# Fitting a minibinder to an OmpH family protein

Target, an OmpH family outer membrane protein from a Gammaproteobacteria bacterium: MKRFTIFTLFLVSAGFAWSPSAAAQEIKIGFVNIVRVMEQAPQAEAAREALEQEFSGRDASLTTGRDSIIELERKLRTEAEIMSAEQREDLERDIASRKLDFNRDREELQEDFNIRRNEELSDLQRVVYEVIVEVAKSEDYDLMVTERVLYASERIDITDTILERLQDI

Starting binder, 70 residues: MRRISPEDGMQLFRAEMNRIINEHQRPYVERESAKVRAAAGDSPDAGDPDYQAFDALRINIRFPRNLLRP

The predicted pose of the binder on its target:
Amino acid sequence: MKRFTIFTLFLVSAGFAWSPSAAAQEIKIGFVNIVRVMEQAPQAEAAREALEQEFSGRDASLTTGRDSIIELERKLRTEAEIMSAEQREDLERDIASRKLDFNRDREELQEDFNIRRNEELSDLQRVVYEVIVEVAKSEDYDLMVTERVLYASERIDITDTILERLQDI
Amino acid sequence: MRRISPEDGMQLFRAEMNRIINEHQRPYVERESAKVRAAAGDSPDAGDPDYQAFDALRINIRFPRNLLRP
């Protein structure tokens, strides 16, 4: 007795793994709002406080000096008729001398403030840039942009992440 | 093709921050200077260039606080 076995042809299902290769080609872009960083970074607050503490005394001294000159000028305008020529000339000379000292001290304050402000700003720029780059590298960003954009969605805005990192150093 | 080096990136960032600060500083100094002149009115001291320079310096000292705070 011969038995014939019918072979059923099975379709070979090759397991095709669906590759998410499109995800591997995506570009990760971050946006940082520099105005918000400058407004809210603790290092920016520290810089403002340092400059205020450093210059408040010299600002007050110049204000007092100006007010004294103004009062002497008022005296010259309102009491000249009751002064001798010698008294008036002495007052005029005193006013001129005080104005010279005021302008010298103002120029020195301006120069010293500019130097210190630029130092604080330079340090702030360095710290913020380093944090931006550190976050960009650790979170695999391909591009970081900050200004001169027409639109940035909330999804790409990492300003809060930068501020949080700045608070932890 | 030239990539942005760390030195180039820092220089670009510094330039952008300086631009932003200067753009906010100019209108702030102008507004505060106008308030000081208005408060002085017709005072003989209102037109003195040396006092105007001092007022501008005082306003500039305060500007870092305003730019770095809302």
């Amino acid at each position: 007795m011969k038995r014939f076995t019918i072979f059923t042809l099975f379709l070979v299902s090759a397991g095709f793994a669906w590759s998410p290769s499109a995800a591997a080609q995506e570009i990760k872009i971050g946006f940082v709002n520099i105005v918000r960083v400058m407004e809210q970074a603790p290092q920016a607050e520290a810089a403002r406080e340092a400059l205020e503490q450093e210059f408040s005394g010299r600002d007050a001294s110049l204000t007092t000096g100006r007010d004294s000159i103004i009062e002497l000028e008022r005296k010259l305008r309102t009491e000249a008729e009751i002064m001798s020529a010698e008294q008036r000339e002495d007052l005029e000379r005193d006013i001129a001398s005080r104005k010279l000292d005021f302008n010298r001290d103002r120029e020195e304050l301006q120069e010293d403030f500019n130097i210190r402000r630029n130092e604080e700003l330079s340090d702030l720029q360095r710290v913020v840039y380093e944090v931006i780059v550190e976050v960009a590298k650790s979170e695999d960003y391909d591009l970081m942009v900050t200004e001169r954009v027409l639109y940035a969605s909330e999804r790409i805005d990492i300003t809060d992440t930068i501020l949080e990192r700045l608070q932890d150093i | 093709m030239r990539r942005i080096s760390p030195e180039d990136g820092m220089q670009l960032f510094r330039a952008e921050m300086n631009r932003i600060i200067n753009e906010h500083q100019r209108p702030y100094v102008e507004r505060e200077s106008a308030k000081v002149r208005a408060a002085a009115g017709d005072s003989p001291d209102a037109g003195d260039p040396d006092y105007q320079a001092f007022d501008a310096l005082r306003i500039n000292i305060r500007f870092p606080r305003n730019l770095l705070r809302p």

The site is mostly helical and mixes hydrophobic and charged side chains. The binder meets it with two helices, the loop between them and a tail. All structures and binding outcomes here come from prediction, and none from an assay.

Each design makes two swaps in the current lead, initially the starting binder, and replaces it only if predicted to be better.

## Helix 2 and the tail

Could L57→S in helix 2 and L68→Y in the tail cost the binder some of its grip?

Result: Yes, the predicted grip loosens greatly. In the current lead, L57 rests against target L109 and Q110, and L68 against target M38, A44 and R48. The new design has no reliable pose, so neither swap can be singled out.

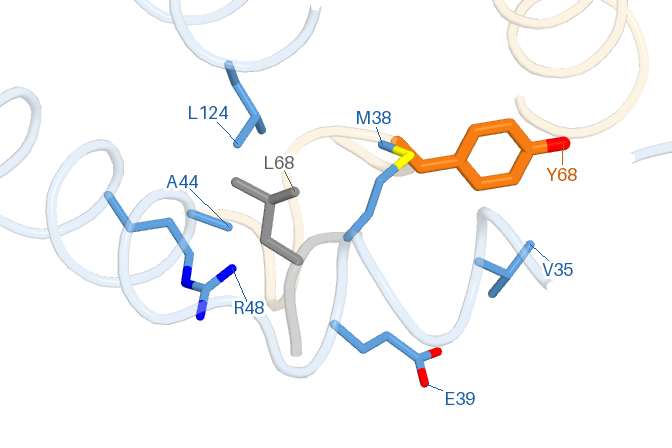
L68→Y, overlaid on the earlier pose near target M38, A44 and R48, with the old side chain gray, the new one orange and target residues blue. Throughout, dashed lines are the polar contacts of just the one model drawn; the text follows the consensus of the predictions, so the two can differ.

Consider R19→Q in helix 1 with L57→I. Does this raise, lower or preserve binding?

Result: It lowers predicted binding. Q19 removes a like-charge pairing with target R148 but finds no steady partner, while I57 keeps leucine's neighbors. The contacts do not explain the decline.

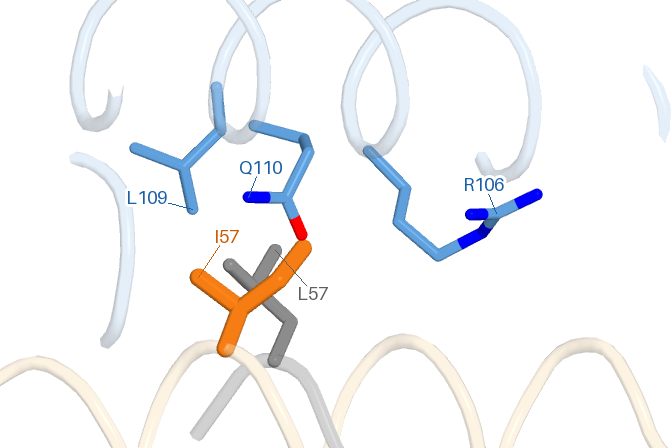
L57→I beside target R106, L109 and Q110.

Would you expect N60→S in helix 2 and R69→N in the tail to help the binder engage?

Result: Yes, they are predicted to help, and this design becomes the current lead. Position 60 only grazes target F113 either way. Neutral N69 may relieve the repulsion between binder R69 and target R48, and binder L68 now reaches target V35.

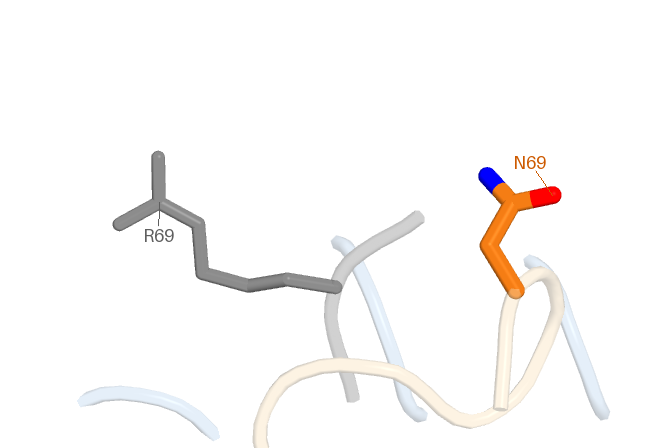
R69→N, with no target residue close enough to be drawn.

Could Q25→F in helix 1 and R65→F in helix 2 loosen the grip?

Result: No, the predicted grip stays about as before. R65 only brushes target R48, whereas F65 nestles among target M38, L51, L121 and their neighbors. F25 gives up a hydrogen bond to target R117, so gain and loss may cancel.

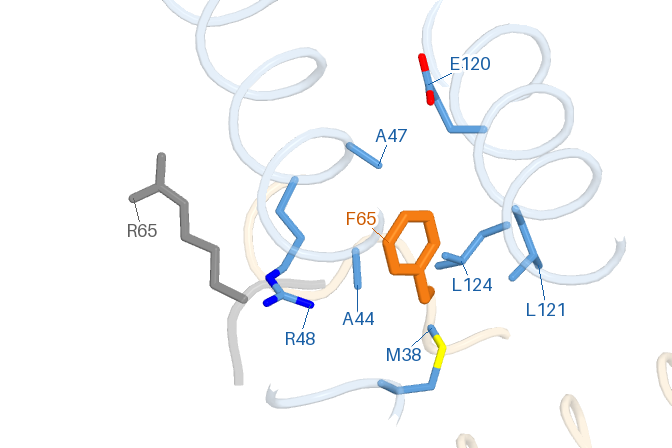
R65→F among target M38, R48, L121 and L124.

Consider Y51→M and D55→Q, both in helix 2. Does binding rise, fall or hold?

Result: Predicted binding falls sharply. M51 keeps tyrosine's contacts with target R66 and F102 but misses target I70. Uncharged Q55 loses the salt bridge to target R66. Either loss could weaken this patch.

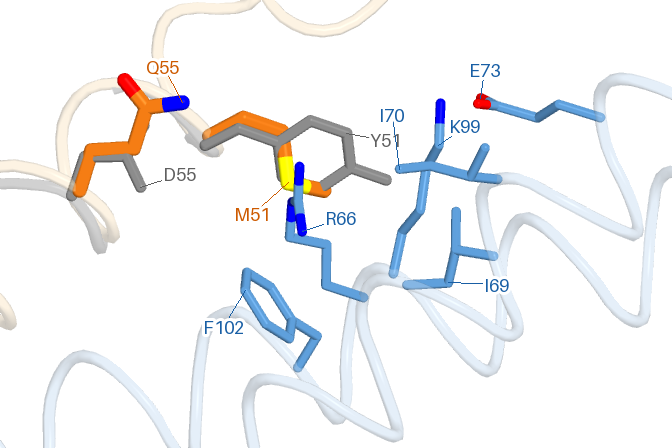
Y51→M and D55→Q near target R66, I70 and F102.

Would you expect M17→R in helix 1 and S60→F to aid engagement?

......

-- THE PROBLEM --
For the word "Amino", state how many lines of the entries contain it, with nothing else.

-- YOUR SOLUTION --
3